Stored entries
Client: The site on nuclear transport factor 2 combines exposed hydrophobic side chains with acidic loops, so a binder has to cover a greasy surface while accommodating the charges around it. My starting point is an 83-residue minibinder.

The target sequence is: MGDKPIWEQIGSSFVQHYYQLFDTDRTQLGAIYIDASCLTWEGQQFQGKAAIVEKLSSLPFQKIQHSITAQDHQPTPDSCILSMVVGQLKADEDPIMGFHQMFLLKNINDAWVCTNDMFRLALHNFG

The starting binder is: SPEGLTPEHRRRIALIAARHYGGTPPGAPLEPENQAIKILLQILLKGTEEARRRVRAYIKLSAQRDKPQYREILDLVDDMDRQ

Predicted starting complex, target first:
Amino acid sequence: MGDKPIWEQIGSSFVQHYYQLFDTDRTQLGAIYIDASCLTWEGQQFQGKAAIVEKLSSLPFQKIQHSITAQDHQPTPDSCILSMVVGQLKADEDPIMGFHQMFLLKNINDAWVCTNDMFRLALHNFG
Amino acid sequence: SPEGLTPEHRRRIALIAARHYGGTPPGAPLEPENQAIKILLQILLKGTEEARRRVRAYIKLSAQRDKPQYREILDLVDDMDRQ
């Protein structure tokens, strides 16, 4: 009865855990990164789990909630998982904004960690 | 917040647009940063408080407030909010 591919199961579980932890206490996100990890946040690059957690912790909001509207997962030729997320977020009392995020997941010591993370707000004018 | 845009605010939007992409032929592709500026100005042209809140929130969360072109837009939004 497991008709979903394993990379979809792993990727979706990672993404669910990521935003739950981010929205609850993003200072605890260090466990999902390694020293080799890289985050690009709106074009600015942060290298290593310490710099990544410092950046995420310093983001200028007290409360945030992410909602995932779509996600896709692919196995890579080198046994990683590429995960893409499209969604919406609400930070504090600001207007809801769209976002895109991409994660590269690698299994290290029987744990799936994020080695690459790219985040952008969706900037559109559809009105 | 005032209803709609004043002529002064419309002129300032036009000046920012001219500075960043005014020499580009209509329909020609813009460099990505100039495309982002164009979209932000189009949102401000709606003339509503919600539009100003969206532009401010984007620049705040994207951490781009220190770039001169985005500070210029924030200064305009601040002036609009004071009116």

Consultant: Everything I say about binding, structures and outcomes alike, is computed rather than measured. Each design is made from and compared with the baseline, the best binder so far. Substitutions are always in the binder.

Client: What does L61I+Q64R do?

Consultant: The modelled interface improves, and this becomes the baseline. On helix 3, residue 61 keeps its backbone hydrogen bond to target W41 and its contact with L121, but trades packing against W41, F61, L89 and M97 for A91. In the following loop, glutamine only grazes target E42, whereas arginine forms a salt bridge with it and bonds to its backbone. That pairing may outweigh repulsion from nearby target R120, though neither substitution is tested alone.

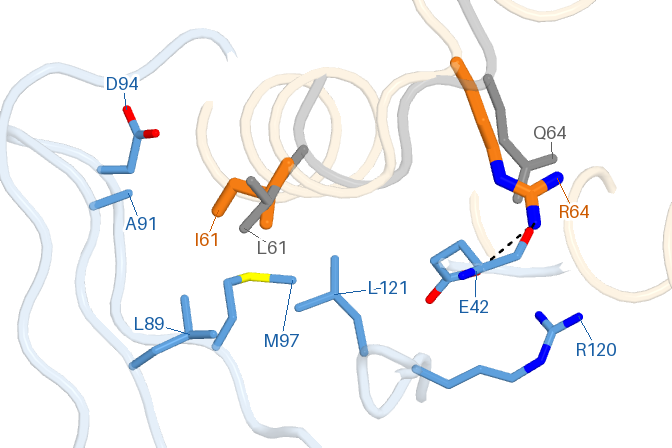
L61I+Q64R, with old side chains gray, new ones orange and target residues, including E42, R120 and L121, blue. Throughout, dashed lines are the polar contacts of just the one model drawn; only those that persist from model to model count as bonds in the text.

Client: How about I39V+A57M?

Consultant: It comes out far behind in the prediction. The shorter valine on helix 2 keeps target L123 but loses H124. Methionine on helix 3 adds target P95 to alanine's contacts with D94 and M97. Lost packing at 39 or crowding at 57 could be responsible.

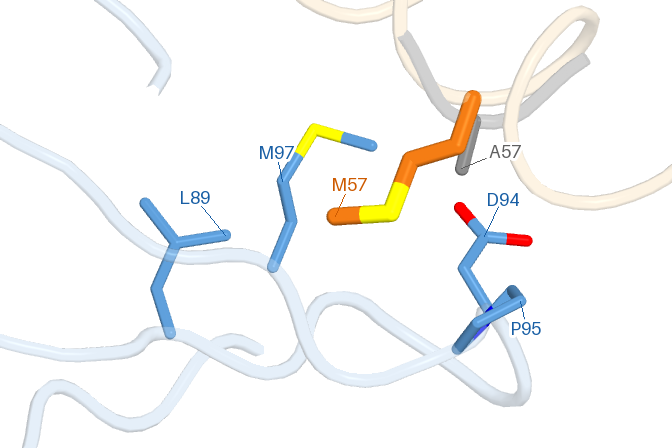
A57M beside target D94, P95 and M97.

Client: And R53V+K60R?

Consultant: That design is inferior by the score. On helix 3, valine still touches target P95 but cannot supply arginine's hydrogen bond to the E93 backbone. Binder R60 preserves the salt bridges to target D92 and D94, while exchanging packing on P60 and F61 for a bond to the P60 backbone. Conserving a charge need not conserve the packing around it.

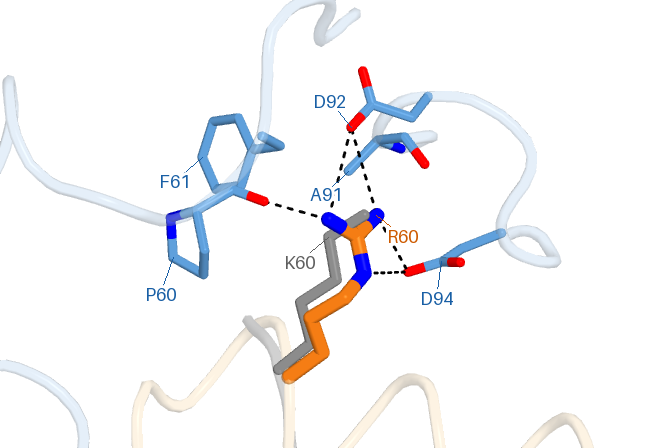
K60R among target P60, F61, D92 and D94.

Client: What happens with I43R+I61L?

Task brief:
Because the pictures are not wanted, retype only the text of every record, exactly as given.

Task result:
Client: The site on nuclear transport factor 2 combines exposed hydrophobic side chains with acidic loops, so a binder has to cover a greasy surface while accommodating the charges around it. My starting point is an 83-residue minibinder.

The target sequence is: MGDKPIWEQIGSSFVQHYYQLFDTDRTQLGAIYIDASCLTWEGQQFQGKAAIVEKLSSLPFQKIQHSITAQDHQPTPDSCILSMVVGQLKADEDPIMGFHQMFLLKNINDAWVCTNDMFRLALHNFG

The starting binder is: SPEGLTPEHRRRIALIAARHYGGTPPGAPLEPENQAIKILLQILLKGTEEARRRVRAYIKLSAQRDKPQYREILDLVDDMDRQ

Predicted starting complex, target first:
Amino acid sequence: MGDKPIWEQIGSSFVQHYYQLFDTDRTQLGAIYIDASCLTWEGQQFQGKAAIVEKLSSLPFQKIQHSITAQDHQPTPDSCILSMVVGQLKADEDPIMGFHQMFLLKNINDAWVCTNDMFRLALHNFG
Amino acid sequence: SPEGLTPEHRRRIALIAARHYGGTPPGAPLEPENQAIKILLQILLKGTEEARRRVRAYIKLSAQRDKPQYREILDLVDDMDRQ
């Protein structure tokens, strides 16, 4: 009865855990990164789990909630998982904004960690 | 917040647009940063408080407030909010 591919199961579980932890206490996100990890946040690059957690912790909001509207997962030729997320977020009392995020997941010591993370707000004018 | 845009605010939007992409032929592709500026100005042209809140929130969360072109837009939004 497991008709979903394993990379979809792993990727979706990672993404669910990521935003739950981010929205609850993003200072605890260090466990999902390694020293080799890289985050690009709106074009600015942060290298290593310490710099990544410092950046995420310093983001200028007290409360945030992410909602995932779509996600896709692919196995890579080198046994990683590429995960893409499209969604919406609400930070504090600001207007809801769209976002895109991409994660590269690698299994290290029987744990799936994020080695690459790219985040952008969706900037559109559809009105 | 005032209803709609004043002529002064419309002129300032036009000046920012001219500075960043005014020499580009209509329909020609813009460099990505100039495309982002164009979209932000189009949102401000709606003339509503919600539009100003969206532009401010984007620049705040994207951490781009220190770039001169985005500070210029924030200064305009601040002036609009004071009116």

Consultant: Everything I say about binding, structures and outcomes alike, is computed rather than measured. Each design is made from and compared with the baseline, the best binder so far. Substitutions are always in the binder.

Client: What does L61I+Q64R do?

Consultant: The modelled interface improves, and this becomes the baseline. On helix 3, residue 61 keeps its backbone hydrogen bond to target W41 and its contact with L121, but trades packing against W41, F61, L89 and M97 for A91. In the following loop, glutamine only grazes target E42, whereas arginine forms a salt bridge with it and bonds to its backbone. That pairing may outweigh repulsion from nearby target R120, though neither substitution is tested alone.

L61I+Q64R, with old side chains gray, new ones orange and target residues, including E42, R120 and L121, blue. Throughout, dashed lines are the polar contacts of just the one model drawn; only those that persist from model to model count as bonds in the text.

Client: How about I39V+A57M?

Consultant: It comes out far behind in the prediction. The shorter valine on helix 2 keeps target L123 but loses H124. Methionine on helix 3 adds target P95 to alanine's contacts with D94 and M97. Lost packing at 39 or crowding at 57 could be responsible.

A57M beside target D94, P95 and M97.

Client: And R53V+K60R?

Consultant: That design is inferior by the score. On helix 3, valine still touches target P95 but cannot supply arginine's hydrogen bond to the E93 backbone. Binder R60 preserves the salt bridges to target D92 and D94, while exchanging packing on P60 and F61 for a bond to the P60 backbone. Conserving a charge need not conserve the packing around it.

K60R among target P60, F61, D92 and D94.

Client: What happens with I43R+I61L?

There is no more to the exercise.